─── Exercise inputs ───

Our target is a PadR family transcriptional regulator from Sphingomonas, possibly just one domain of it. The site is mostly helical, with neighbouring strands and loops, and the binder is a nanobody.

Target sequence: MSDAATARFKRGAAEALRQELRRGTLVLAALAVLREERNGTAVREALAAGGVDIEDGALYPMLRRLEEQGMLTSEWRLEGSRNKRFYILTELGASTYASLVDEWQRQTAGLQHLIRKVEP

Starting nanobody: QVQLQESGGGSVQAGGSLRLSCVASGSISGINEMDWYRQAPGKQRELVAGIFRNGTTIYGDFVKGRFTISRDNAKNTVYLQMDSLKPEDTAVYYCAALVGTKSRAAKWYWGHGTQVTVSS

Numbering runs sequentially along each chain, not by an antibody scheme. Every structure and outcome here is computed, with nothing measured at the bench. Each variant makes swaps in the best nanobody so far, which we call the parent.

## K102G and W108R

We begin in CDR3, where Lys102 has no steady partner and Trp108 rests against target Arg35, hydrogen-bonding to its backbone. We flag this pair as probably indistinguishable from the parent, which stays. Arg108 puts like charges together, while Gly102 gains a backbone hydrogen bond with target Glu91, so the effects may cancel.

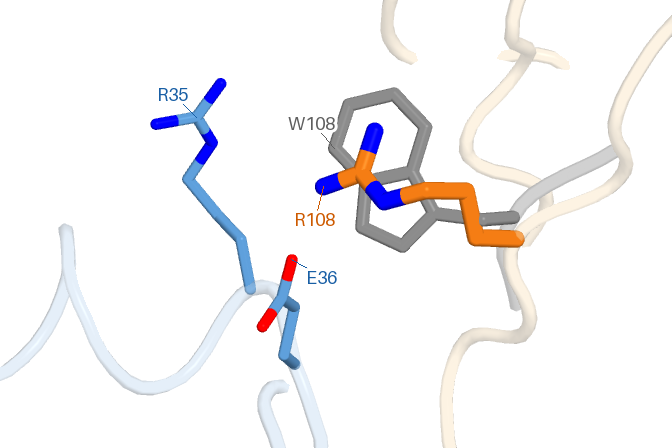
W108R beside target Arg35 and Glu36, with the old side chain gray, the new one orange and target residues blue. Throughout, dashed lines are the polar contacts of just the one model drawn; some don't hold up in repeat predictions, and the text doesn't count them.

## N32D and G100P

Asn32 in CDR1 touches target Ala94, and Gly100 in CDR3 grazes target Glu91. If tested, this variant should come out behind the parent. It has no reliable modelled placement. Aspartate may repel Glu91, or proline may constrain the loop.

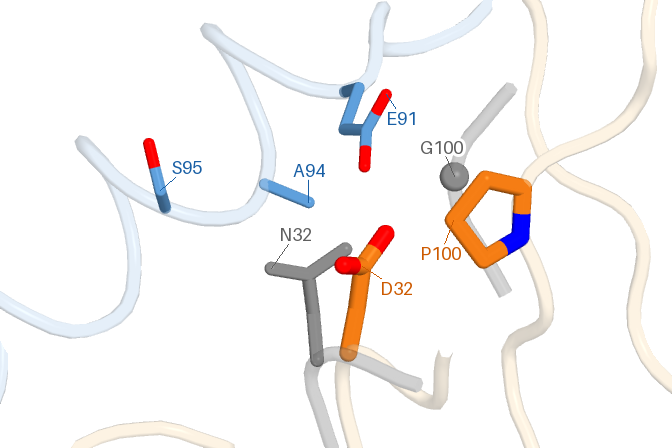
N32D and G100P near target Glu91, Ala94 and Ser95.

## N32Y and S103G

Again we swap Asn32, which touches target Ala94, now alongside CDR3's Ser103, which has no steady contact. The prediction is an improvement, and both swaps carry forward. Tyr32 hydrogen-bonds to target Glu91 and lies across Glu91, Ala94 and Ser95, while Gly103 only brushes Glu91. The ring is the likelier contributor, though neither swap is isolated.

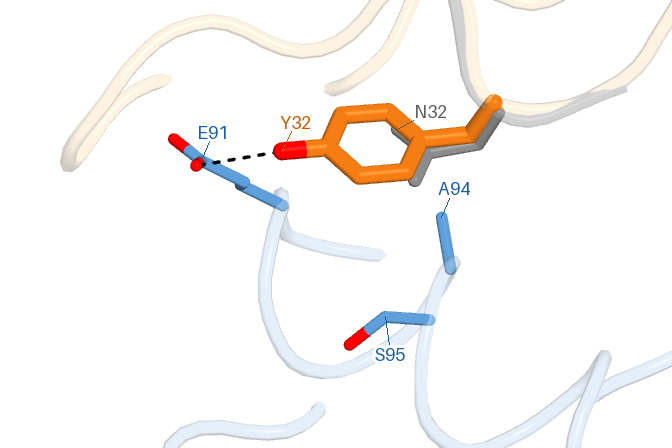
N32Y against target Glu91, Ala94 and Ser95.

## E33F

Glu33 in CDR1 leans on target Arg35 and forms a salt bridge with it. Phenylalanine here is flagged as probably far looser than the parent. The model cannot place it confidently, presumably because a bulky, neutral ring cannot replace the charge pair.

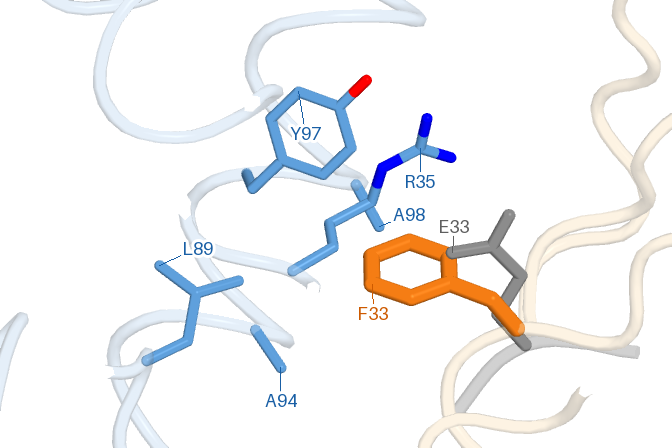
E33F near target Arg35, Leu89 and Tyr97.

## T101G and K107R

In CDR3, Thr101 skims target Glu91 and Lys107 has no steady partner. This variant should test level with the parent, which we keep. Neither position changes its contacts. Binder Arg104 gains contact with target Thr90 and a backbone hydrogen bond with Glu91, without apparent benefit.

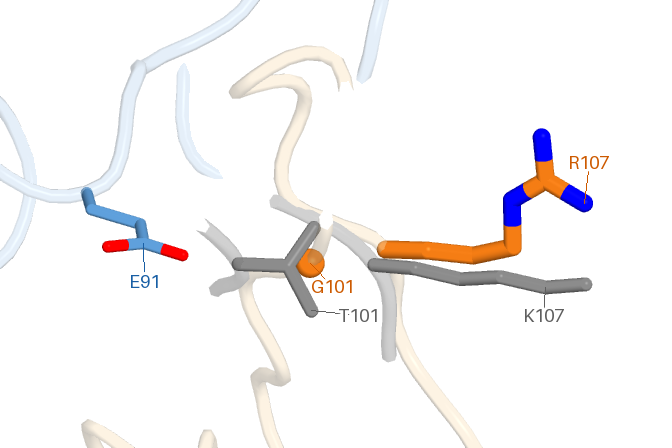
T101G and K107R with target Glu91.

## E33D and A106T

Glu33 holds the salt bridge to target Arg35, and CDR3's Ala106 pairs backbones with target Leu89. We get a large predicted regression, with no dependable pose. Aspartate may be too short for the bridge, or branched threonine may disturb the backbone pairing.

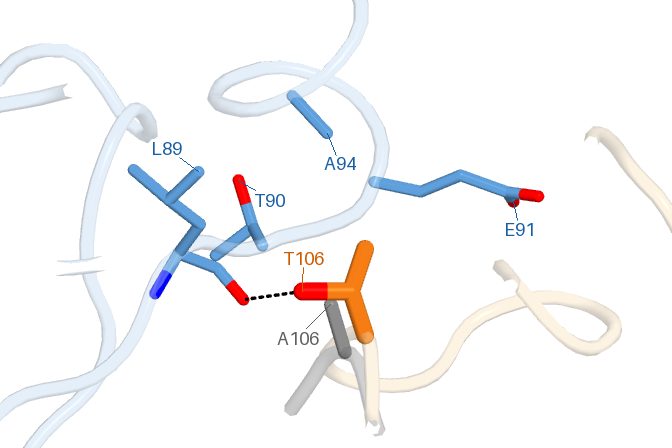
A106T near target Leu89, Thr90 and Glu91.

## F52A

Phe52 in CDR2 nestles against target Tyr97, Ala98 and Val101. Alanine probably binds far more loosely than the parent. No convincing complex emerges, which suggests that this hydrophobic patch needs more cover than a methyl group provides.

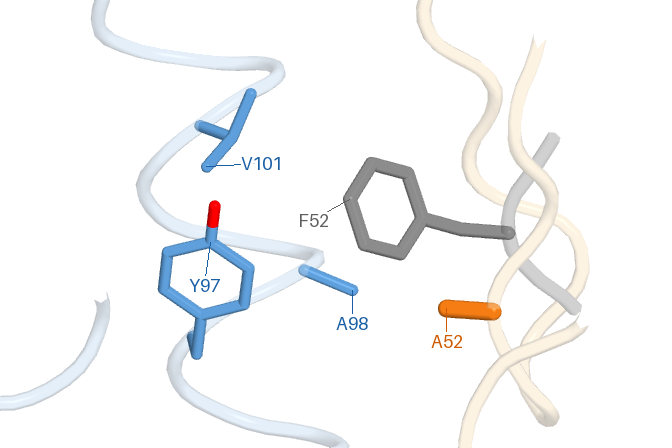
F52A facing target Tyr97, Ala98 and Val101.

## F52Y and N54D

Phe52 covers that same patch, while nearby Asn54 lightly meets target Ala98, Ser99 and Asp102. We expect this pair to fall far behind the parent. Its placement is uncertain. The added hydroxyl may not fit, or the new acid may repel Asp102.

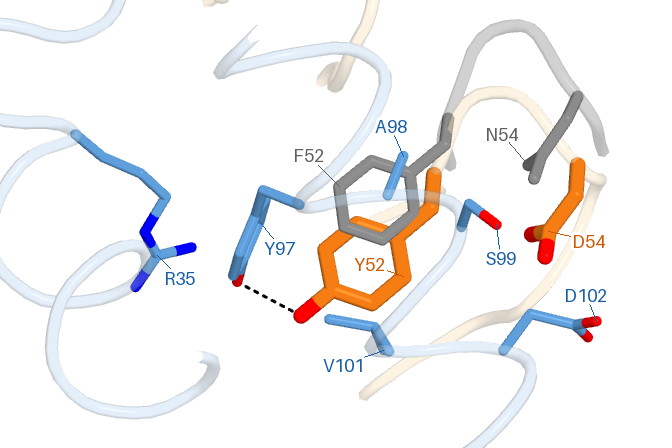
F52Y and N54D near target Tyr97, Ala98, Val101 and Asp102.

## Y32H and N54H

───

**Problem to work on**
Each line of the records above, from the first through the one containing "## K102G and W108R", is to be retyped exactly; no other line belongs.

**Worked solution**
Our target is a PadR family transcriptional regulator from Sphingomonas, possibly just one domain of it. The site is mostly helical, with neighbouring strands and loops, and the binder is a nanobody.

Target sequence: MSDAATARFKRGAAEALRQELRRGTLVLAALAVLREERNGTAVREALAAGGVDIEDGALYPMLRRLEEQGMLTSEWRLEGSRNKRFYILTELGASTYASLVDEWQRQTAGLQHLIRKVEP

Starting nanobody: QVQLQESGGGSVQAGGSLRLSCVASGSISGINEMDWYRQAPGKQRELVAGIFRNGTTIYGDFVKGRFTISRDNAKNTVYLQMDSLKPEDTAVYYCAALVGTKSRAAKWYWGHGTQVTVSS

Numbering runs sequentially along each chain, not by an antibody scheme. Every structure and outcome here is computed, with nothing measured at the bench. Each variant makes swaps in the best nanobody so far, which we call the parent.

## K102G and W108R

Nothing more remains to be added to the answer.